Although the freight and express traffic of those days lacked the picturesqueness of the passenger coaches, nothing illustrates so conclusively what the great road meant to an awakening West as the long lines of heavy Conestogas and rattling express wagons which raced at “unprecedented” speed across hill and vale. Searight, the local historian of the road, describes these large, broad-wheeled wagons covered with white canvas as

“visible all the day long, at every point, making the highway look more like a leading avenue of a great city than a road through rural districts…. I have staid over night with William Cheets on Nigger [Negro] Mountain when there were about thirty six-horse teams in the wagon yard, a hundred Kentucky mules in an adjoining lot, a thousand hogs in their enclosures, and as many fat cattle in adjoining fields. The music made by this large number of hogs eating corn on a frosty night I shall never forget. After supper and attention to the teams, the wagoners would gather in the bar-room and listen to the music on the violin furnished by one of their fellows, have a Virginia hoe-down, sing songs, tell anecdotes, and hear the experiences of drivers and drovers from all points of the road, and, when it was all over, unroll their beds, lay them down on the floor before the bar-room fire side by side, and sleep with their feet near the blaze as soundly as under the parental roof.”

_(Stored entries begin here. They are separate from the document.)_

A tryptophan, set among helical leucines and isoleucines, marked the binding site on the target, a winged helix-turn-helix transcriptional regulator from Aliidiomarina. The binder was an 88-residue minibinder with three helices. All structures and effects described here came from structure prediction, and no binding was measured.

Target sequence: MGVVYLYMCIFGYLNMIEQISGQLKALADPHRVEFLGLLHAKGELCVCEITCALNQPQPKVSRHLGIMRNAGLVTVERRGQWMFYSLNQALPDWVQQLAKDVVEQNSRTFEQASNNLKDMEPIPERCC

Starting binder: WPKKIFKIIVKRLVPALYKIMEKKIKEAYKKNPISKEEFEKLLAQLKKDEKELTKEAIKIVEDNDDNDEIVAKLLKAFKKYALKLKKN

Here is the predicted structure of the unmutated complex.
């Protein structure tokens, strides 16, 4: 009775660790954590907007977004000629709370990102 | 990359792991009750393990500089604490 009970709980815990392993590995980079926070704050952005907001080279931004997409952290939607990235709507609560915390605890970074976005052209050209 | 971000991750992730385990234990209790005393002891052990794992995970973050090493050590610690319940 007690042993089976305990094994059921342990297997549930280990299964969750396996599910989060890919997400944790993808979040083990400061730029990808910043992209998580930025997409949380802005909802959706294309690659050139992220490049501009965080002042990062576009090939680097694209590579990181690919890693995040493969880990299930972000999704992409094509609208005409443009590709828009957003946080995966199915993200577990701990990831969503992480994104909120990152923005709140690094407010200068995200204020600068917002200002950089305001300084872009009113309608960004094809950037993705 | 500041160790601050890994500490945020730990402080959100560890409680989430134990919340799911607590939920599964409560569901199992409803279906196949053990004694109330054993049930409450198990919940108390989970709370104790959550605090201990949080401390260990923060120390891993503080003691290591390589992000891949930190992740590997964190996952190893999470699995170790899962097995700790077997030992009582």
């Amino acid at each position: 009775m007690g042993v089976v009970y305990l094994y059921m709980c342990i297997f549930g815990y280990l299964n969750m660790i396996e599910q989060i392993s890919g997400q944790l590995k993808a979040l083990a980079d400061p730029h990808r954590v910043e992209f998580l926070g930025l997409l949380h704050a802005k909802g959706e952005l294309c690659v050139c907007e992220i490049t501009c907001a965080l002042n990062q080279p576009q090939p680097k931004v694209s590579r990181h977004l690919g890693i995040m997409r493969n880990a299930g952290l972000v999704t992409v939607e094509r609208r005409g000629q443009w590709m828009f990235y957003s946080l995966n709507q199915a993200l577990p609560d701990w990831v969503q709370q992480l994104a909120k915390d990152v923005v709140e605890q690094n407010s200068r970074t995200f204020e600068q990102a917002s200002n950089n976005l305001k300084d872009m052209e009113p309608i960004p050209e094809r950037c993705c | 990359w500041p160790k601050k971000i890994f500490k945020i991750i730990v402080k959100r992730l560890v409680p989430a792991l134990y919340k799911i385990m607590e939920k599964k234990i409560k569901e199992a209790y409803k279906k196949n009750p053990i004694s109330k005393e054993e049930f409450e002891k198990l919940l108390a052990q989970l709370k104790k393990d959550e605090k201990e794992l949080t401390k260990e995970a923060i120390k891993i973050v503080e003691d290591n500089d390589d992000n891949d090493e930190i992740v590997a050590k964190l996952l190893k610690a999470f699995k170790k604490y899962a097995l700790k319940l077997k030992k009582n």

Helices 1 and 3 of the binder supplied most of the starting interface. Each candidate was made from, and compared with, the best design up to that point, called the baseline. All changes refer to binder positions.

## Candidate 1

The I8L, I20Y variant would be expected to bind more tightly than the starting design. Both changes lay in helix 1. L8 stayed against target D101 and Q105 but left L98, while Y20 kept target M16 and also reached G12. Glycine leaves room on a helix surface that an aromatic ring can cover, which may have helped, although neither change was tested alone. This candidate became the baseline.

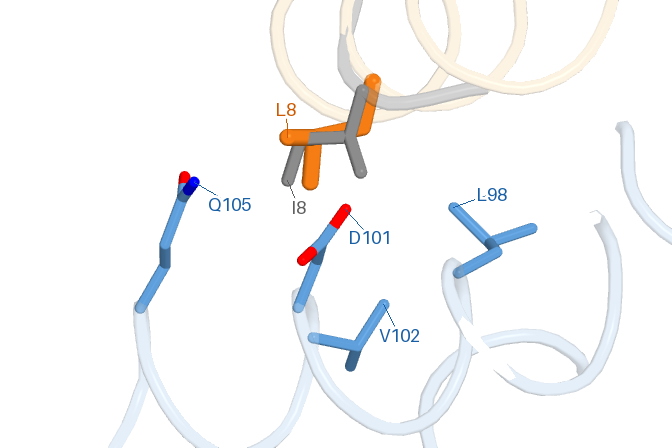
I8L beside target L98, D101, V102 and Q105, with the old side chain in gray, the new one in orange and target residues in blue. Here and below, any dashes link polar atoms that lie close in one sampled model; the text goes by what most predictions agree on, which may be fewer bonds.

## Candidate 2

Meanwhile New York, the other great rival for Western trade, was intent on its own darling project, the Erie Canal. In 1808, three years before the building of the Cumberland Road, Joshua Forman offered a bill in favor of the canal in the Legislature of New York. In plain but dignified language this document stated that New York possessed “the best route of communication between the Atlantic and western waters,” and that it held “the first commercial rank in the United States.” The bill also noted that, while “several of our sister States” were seeking to secure “the trade of that wide extended country,” their natural advantages were “vastly inferior.” Six hundred dollars was the amount appropriated for a brief survey, and Congress was asked to vote aid for the construction of the “Buffalo-Utica Canal.” The matter was widely talked about but action was delayed. Doubt as to the best route to be pursued caused some discussion. If the western terminus were to be located on Lake Ontario at the mouth of the Oswego, as some advocated, would produce not make its way to Montreal instead of to New York? In 1810 a new committee was appointed and, though their report favored the paralleling of the course of the Mohawk and Oswego rivers, their engineer, James Geddes, gave strength to the party which believed a direct canal would best serve the interests of the State. It is worth noting that Livingston and Fulton were added to the committee in 1811.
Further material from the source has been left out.